In response to a question from Representative Wayne regarding the proposed KIA loan to the City of Williamstown, Sandy Williams, KIA Financial Analyst, said that it is KIA’s intent to bring the Williamstown project back to the Committee for review at a future meeting.


Representative Wayne noted that some dramatic changes relating to the construction of the Louisville Arena have happened over the last few weeks, and asked if the Committee should be updated on the project. Ms. Osborne said a report will be made to the Committee after the bonds are sold. In April, the Committee voted not to approve the project, and the Secretary of Finance subsequently transmitted a written determination to the Committee pursuant to KRS 45.810 to proceed with the bond issue and move forward with the project.


In regards to the Louisville Arena Authority (LAA) bond issue, Representative Wayne noted there had been various structures discussed in the Committee and in the press, including an approach involving local bank financing.

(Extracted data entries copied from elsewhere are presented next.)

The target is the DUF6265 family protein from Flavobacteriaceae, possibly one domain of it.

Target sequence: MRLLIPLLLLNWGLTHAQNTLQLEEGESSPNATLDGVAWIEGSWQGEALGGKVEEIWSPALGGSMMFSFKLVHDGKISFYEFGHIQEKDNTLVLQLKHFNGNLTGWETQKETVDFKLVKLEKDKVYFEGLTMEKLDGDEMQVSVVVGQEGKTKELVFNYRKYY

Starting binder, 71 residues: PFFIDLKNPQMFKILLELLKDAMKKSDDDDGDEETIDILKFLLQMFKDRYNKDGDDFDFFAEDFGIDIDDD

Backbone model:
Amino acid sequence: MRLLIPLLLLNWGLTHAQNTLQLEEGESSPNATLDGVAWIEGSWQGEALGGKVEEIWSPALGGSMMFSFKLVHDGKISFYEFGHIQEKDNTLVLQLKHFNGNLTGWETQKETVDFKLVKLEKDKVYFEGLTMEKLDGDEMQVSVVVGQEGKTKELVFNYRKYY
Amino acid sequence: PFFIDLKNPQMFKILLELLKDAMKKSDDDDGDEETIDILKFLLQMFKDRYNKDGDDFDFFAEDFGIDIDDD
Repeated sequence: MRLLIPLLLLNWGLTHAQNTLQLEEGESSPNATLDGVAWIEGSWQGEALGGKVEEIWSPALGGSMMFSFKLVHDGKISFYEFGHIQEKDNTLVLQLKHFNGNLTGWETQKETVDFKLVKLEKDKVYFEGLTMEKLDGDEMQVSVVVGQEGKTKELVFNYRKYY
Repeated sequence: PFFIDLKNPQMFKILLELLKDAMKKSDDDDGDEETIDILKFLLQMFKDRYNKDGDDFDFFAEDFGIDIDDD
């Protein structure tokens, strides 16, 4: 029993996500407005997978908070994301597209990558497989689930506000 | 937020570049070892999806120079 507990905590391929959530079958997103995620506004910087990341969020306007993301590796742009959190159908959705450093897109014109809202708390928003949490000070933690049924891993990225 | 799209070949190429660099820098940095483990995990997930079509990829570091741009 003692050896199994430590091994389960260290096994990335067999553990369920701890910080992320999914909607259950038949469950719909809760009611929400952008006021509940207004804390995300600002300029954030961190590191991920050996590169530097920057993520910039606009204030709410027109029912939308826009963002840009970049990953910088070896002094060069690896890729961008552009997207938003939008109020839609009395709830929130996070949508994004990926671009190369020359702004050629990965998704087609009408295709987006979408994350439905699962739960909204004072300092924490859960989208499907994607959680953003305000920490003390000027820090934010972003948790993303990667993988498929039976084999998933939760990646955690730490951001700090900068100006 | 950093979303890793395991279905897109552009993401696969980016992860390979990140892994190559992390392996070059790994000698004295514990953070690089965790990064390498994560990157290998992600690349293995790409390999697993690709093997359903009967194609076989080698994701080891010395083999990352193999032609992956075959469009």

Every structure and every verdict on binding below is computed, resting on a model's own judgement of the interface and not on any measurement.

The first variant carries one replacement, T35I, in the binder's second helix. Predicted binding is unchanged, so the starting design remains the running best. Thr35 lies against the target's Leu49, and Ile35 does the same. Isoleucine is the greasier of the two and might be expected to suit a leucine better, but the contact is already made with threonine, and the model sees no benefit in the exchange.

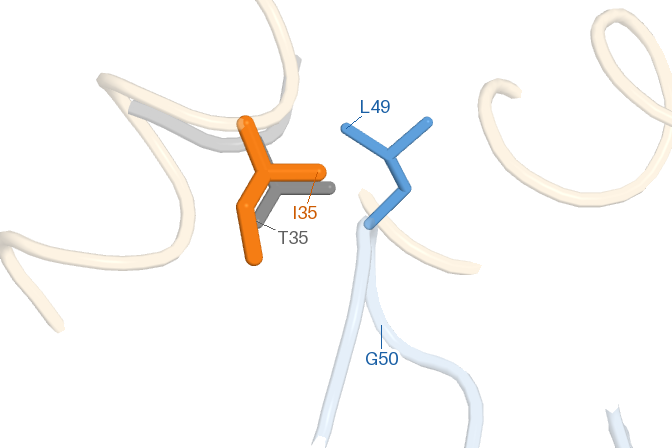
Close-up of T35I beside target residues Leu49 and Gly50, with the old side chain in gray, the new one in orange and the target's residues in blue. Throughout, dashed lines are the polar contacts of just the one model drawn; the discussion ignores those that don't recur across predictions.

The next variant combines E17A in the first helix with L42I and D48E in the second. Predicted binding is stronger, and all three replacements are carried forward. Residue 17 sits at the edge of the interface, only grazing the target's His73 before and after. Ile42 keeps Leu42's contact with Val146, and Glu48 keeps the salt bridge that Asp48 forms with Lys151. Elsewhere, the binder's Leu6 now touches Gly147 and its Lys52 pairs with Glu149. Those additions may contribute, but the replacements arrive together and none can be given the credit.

Mr. Howard, Executive Director, Office of Financial Management, responded that his understanding is that a preliminary offering document for the bonds is being reviewed by market participants. The transaction will be entirely fixed rate, with tax-exempt, senior taxable, and subordinate taxable components. Most of the bonds will be insured by Assured Guaranty, which was the insurer of record when submitted to the Committee in April. [In November 2007, when the bond issue was first presented to the Committee, the bond insurer selected was Ambac.] Assured Guaranty is trading at wider spreads than initially thought, but is in an acceptable range. Bond insurance would be of benefit to LAA to achieve a lower interest cost than LAA could based on its own credit.


In response to a question from Representative Denham, Mr. Howard said the Secretary of Finance has given the approval to proceed with developing this financing arrangement and the success of the financial arrangement will now depend upon the investors. He added that the bond resolution as presented in April to the Committee has not been amended for this bond structure, which eliminates the variable component and the swap component. The size of the bonds will be less than the maximum amount of $360 million.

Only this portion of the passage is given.